Sunshine falls on to an airless waiting room crammed with Li'l Wally albums, hats, T-shirts, plaques, boxes of videotapes, and two small green couches. A hundred framed photographs line the wood paneling: Wally with late Chicago Mayor Harold Washington, with Tony Bennett, with guitar legend Les Paul. Wally on The Lawrence Welk Show, where he sang and played his concertina three times in the Sixties. A signed proclamation from Pope John Paul II, for whom Wally has played twice. One faded picture shows the polka king jamming with six giant men in plaid sport coats and butterfly collars. "Li'l Wally and the Green Bay Packers," reads the caption.
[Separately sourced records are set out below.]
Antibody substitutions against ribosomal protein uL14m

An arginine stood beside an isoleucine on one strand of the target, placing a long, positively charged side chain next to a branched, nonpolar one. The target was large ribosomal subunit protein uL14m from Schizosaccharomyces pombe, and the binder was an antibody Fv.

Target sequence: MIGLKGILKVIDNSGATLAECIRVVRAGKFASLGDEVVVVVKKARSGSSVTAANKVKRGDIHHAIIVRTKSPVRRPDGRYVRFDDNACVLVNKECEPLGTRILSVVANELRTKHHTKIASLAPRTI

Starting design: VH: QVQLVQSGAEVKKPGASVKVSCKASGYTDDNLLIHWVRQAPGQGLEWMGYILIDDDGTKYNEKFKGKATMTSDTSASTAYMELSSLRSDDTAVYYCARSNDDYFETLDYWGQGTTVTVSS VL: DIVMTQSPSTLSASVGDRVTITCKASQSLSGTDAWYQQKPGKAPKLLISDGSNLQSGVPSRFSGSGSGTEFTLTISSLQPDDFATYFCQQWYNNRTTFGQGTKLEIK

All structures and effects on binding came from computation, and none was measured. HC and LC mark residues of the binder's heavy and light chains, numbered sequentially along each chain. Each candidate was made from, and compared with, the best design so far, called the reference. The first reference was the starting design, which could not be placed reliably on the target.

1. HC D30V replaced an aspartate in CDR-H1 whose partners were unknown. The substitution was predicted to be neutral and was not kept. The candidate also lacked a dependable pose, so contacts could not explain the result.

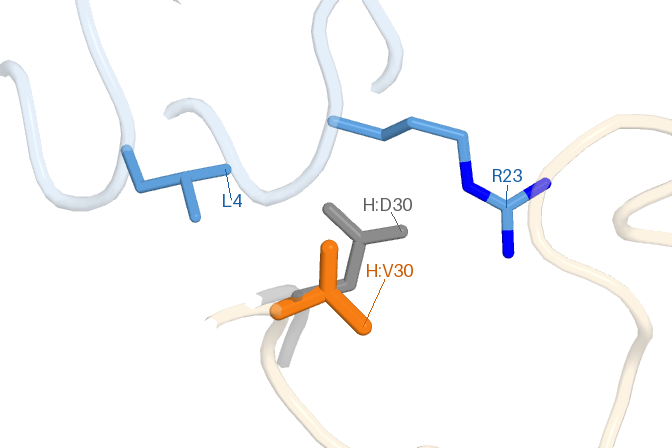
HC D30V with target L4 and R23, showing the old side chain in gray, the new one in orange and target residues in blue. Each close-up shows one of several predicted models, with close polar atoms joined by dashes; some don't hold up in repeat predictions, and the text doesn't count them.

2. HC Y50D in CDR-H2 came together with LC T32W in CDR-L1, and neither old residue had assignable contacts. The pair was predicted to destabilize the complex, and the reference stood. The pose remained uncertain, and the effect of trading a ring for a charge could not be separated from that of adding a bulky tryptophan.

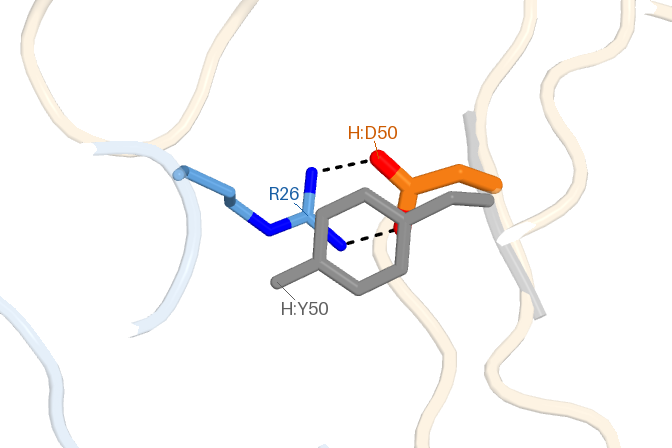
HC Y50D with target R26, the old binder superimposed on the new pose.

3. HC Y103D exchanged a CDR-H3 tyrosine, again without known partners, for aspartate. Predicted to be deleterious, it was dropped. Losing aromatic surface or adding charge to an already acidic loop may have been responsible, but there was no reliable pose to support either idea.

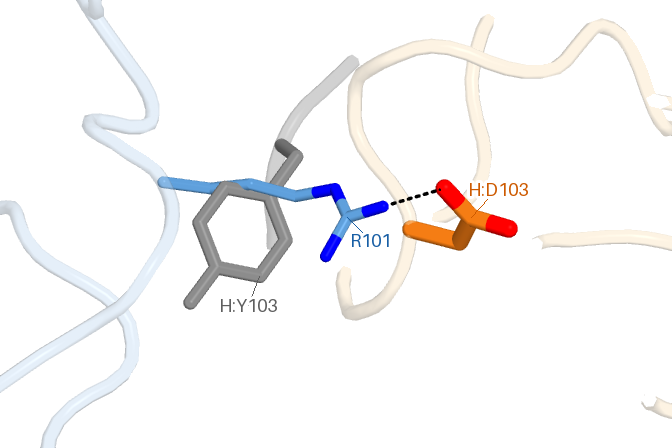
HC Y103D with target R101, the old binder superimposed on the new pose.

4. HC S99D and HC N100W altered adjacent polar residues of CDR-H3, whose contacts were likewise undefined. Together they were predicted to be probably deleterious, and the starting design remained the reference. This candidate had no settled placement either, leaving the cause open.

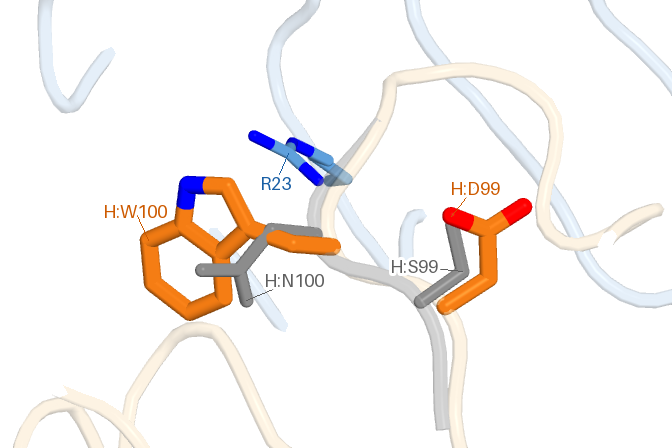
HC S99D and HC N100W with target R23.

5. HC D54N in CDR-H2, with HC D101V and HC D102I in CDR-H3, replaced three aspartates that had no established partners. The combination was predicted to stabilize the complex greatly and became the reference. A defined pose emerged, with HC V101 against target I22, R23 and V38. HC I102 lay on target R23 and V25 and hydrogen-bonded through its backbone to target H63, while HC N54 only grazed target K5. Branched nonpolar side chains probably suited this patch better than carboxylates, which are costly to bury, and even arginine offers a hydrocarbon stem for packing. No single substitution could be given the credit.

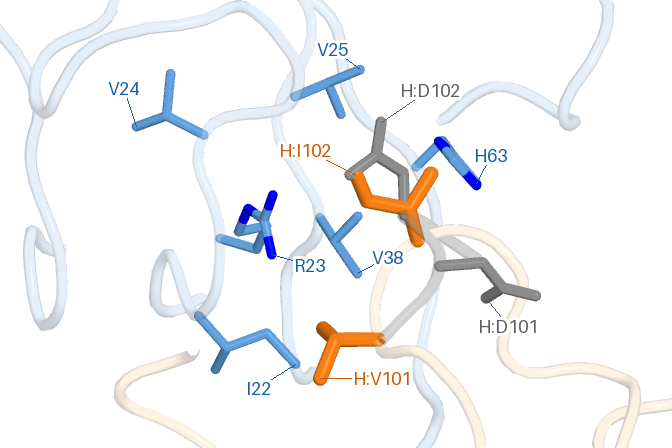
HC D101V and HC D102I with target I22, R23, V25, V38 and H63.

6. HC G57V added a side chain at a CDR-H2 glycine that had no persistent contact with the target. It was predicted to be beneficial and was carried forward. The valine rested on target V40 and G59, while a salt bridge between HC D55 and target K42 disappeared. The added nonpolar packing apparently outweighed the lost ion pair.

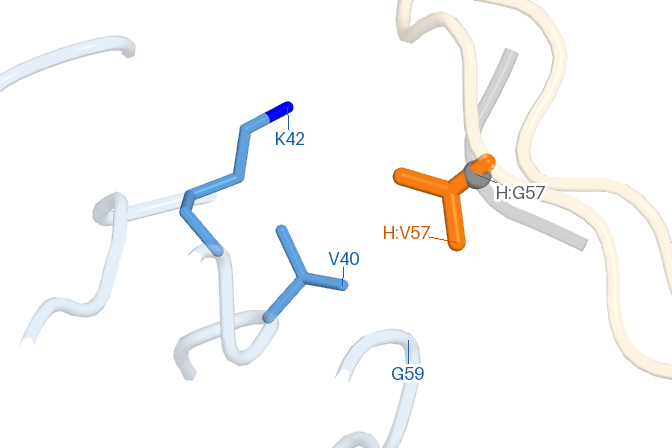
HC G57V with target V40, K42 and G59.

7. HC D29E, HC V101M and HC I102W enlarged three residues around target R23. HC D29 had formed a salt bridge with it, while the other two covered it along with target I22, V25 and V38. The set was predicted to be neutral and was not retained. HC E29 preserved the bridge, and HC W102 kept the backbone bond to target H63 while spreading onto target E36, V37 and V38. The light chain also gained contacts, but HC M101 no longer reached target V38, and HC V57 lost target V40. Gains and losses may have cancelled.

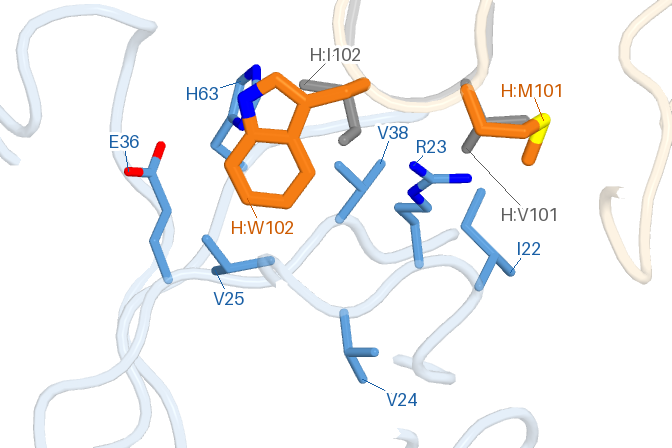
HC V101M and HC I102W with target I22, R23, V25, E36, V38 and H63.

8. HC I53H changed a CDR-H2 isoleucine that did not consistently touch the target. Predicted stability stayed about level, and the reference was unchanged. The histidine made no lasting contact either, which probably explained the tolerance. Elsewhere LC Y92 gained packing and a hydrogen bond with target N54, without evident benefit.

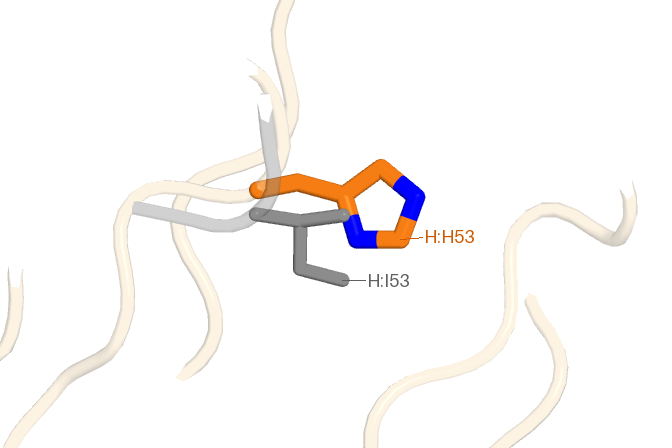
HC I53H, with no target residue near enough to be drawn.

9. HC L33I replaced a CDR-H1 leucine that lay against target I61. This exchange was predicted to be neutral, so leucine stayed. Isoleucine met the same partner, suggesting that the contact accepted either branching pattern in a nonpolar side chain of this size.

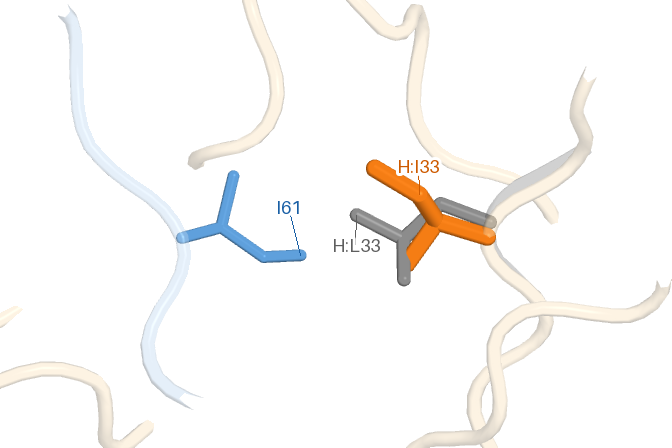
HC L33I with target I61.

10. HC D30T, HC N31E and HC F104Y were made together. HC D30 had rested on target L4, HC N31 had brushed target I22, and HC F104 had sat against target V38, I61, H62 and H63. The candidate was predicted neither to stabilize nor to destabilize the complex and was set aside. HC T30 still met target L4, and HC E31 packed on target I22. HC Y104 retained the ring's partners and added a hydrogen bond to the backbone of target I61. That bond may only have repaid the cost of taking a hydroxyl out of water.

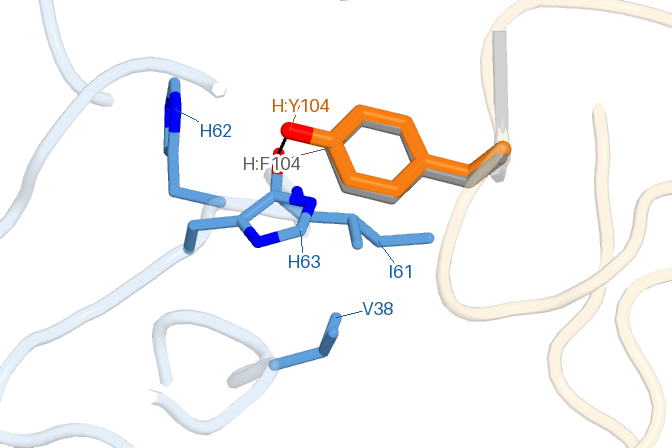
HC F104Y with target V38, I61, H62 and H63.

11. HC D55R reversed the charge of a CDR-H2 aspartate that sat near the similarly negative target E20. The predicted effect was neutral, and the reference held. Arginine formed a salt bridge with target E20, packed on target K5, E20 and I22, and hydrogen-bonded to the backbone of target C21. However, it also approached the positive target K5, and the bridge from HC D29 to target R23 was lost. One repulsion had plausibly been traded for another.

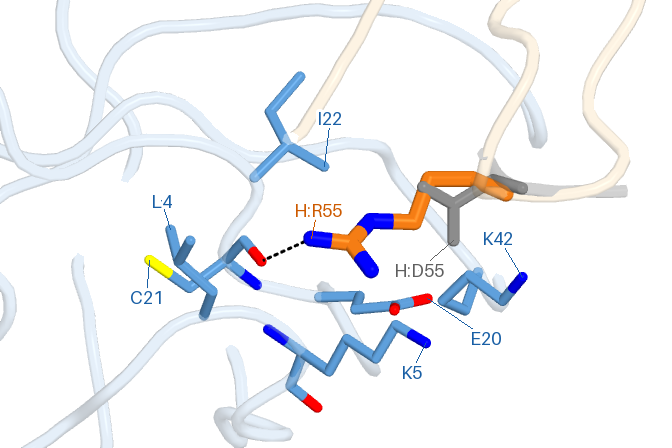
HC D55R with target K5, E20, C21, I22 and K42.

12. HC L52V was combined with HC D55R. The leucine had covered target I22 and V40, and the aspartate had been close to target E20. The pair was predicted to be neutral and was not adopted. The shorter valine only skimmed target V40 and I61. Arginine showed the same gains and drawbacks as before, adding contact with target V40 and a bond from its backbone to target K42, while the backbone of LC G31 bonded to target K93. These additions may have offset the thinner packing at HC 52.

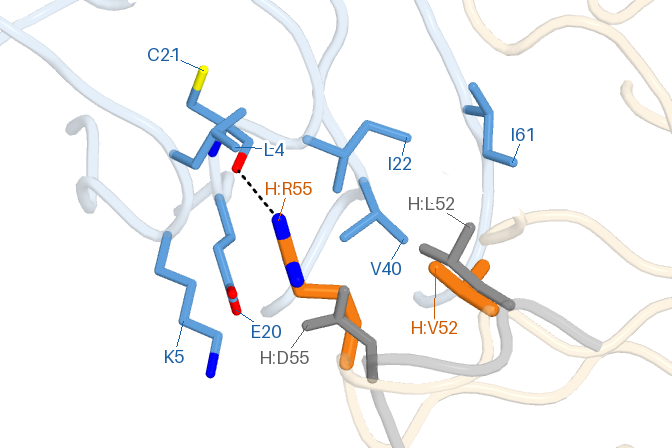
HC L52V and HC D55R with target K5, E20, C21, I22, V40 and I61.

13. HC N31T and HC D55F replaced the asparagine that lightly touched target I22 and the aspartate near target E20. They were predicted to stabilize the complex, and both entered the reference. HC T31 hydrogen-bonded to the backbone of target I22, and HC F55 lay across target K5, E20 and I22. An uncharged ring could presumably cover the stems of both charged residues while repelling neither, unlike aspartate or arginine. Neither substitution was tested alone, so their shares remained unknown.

"Welcome to the Li'l Wally Hall of Fame and Museum," he says, his hand sweeping across the chaos of the studio, which has housed the polka king's operation for more than 30 years. For a while, some time ago, he hosted a local radio show here. Until recently he recorded all his 45s, albums, cassettes, 8-track tapes, and CDs here. Now he and his wife, Jeanette, use the space primarily as an office. He stores his master tapes here, but records elsewhere. Working almost every day, Wally and Jeanette schedule upcoming tours, send out Li'l Wally newsletters, answer voluminous fan mail, and fulfill frequent requests for old, hard-to-find Li'l Wally records.
He stoops to pick up the mail, which has piled up on the floor near the front door. His thick fingers fumble over music-industry trade magazines, bills, greeting cards. A pastel purple envelope is addressed to Polka Jeanette, the name Wally's wife used when she hosted a radio show in Chicago. Wally opens the envelope. "To a Very Special Friend," writes a man named Larry. "I didn't forget your birthday, [but] I have lots of problems." Larry proceeds to describe how his father recently suffered a fatal heart attack and how he had to secure a lawyer to "go after" his two brothers, who apparently are trying to commandeer the estate. He also has a new computer. "When is the Li'l Wally CD going to be released?" he asks in closing.
"They all talk to her like she's a priest, like she's a nun," Wally says, shaking his head in wonder. "He's telling us all his problems, but I've never even met the guy. I've never seen him in my life. Many polka people are very, very friendly people. They take care of each other."